» **Your task**: If an entry below holds a picture, skip the picture and copy everything else exactly.

» **Provided information**:
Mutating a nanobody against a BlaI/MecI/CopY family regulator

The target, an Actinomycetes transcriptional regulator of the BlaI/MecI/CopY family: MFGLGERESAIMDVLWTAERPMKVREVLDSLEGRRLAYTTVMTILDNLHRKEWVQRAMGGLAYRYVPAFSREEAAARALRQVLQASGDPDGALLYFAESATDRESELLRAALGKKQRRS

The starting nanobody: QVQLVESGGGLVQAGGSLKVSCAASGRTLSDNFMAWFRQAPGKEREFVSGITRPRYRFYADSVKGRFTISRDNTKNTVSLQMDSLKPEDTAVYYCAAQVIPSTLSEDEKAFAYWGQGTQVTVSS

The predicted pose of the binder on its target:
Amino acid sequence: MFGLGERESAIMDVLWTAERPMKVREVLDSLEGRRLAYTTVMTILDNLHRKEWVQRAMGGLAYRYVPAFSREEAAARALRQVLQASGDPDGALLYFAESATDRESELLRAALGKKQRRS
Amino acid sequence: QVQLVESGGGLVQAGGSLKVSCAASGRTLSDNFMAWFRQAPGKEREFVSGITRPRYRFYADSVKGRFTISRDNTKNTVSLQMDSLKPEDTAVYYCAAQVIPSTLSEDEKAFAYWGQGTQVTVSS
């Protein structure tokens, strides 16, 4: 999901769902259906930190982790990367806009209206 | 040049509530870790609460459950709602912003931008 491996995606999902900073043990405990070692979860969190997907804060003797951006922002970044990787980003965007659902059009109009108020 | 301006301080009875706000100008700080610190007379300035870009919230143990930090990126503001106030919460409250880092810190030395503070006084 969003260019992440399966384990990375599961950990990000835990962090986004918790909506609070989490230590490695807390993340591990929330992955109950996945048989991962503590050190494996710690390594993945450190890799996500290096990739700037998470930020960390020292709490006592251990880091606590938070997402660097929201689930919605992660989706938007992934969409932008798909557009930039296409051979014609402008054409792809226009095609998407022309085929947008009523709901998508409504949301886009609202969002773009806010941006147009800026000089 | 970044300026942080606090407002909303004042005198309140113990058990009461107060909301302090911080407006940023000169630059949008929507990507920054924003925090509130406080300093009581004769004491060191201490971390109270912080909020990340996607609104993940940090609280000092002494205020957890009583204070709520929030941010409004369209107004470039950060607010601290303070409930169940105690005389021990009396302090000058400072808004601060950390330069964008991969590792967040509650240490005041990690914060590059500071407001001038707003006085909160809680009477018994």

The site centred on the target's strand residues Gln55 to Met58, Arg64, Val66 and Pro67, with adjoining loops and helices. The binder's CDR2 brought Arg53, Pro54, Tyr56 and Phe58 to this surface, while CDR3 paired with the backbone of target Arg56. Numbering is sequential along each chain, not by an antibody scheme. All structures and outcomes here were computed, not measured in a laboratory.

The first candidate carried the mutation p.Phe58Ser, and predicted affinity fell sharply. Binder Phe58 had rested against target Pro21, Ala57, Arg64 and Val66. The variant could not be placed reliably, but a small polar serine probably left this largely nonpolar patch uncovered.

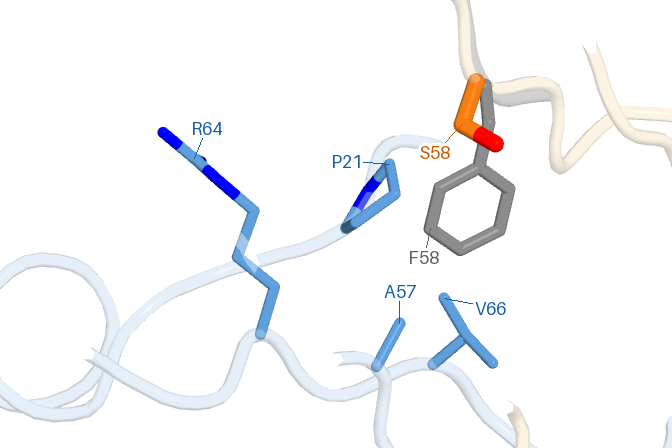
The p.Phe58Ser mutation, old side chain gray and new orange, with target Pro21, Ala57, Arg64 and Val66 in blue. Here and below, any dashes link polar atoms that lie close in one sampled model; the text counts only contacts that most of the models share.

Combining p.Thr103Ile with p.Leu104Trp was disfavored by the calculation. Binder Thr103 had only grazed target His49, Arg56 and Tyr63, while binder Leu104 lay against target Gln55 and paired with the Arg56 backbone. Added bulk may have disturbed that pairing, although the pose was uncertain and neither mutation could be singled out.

» **Response**:
Mutating a nanobody against a BlaI/MecI/CopY family regulator

The target, an Actinomycetes transcriptional regulator of the BlaI/MecI/CopY family: MFGLGERESAIMDVLWTAERPMKVREVLDSLEGRRLAYTTVMTILDNLHRKEWVQRAMGGLAYRYVPAFSREEAAARALRQVLQASGDPDGALLYFAESATDRESELLRAALGKKQRRS

The starting nanobody: QVQLVESGGGLVQAGGSLKVSCAASGRTLSDNFMAWFRQAPGKEREFVSGITRPRYRFYADSVKGRFTISRDNTKNTVSLQMDSLKPEDTAVYYCAAQVIPSTLSEDEKAFAYWGQGTQVTVSS

The predicted pose of the binder on its target:
Amino acid sequence: MFGLGERESAIMDVLWTAERPMKVREVLDSLEGRRLAYTTVMTILDNLHRKEWVQRAMGGLAYRYVPAFSREEAAARALRQVLQASGDPDGALLYFAESATDRESELLRAALGKKQRRS
Amino acid sequence: QVQLVESGGGLVQAGGSLKVSCAASGRTLSDNFMAWFRQAPGKEREFVSGITRPRYRFYADSVKGRFTISRDNTKNTVSLQMDSLKPEDTAVYYCAAQVIPSTLSEDEKAFAYWGQGTQVTVSS
């Protein structure tokens, strides 16, 4: 999901769902259906930190982790990367806009209206 | 040049509530870790609460459950709602912003931008 491996995606999902900073043990405990070692979860969190997907804060003797951006922002970044990787980003965007659902059009109009108020 | 301006301080009875706000100008700080610190007379300035870009919230143990930090990126503001106030919460409250880092810190030395503070006084 969003260019992440399966384990990375599961950990990000835990962090986004918790909506609070989490230590490695807390993340591990929330992955109950996945048989991962503590050190494996710690390594993945450190890799996500290096990739700037998470930020960390020292709490006592251990880091606590938070997402660097929201689930919605992660989706938007992934969409932008798909557009930039296409051979014609402008054409792809226009095609998407022309085929947008009523709901998508409504949301886009609202969002773009806010941006147009800026000089 | 970044300026942080606090407002909303004042005198309140113990058990009461107060909301302090911080407006940023000169630059949008929507990507920054924003925090509130406080300093009581004769004491060191201490971390109270912080909020990340996607609104993940940090609280000092002494205020957890009583204070709520929030941010409004369209107004470039950060607010601290303070409930169940105690005389021990009396302090000058400072808004601060950390330069964008991969590792967040509650240490005041990690914060590059500071407001001038707003006085909160809680009477018994």

The site centred on the target's strand residues Gln55 to Met58, Arg64, Val66 and Pro67, with adjoining loops and helices. The binder's CDR2 brought Arg53, Pro54, Tyr56 and Phe58 to this surface, while CDR3 paired with the backbone of target Arg56. Numbering is sequential along each chain, not by an antibody scheme. All structures and outcomes here were computed, not measured in a laboratory.

The first candidate carried the mutation p.Phe58Ser, and predicted affinity fell sharply. Binder Phe58 had rested against target Pro21, Ala57, Arg64 and Val66. The variant could not be placed reliably, but a small polar serine probably left this largely nonpolar patch uncovered.

The p.Phe58Ser mutation, old side chain gray and new orange, with target Pro21, Ala57, Arg64 and Val66 in blue. Here and below, any dashes link polar atoms that lie close in one sampled model; the text counts only contacts that most of the models share.

Combining p.Thr103Ile with p.Leu104Trp was disfavored by the calculation. Binder Thr103 had only grazed target His49, Arg56 and Tyr63, while binder Leu104 lay against target Gln55 and paired with the Arg56 backbone. Added bulk may have disturbed that pairing, although the pose was uncertain and neither mutation could be singled out.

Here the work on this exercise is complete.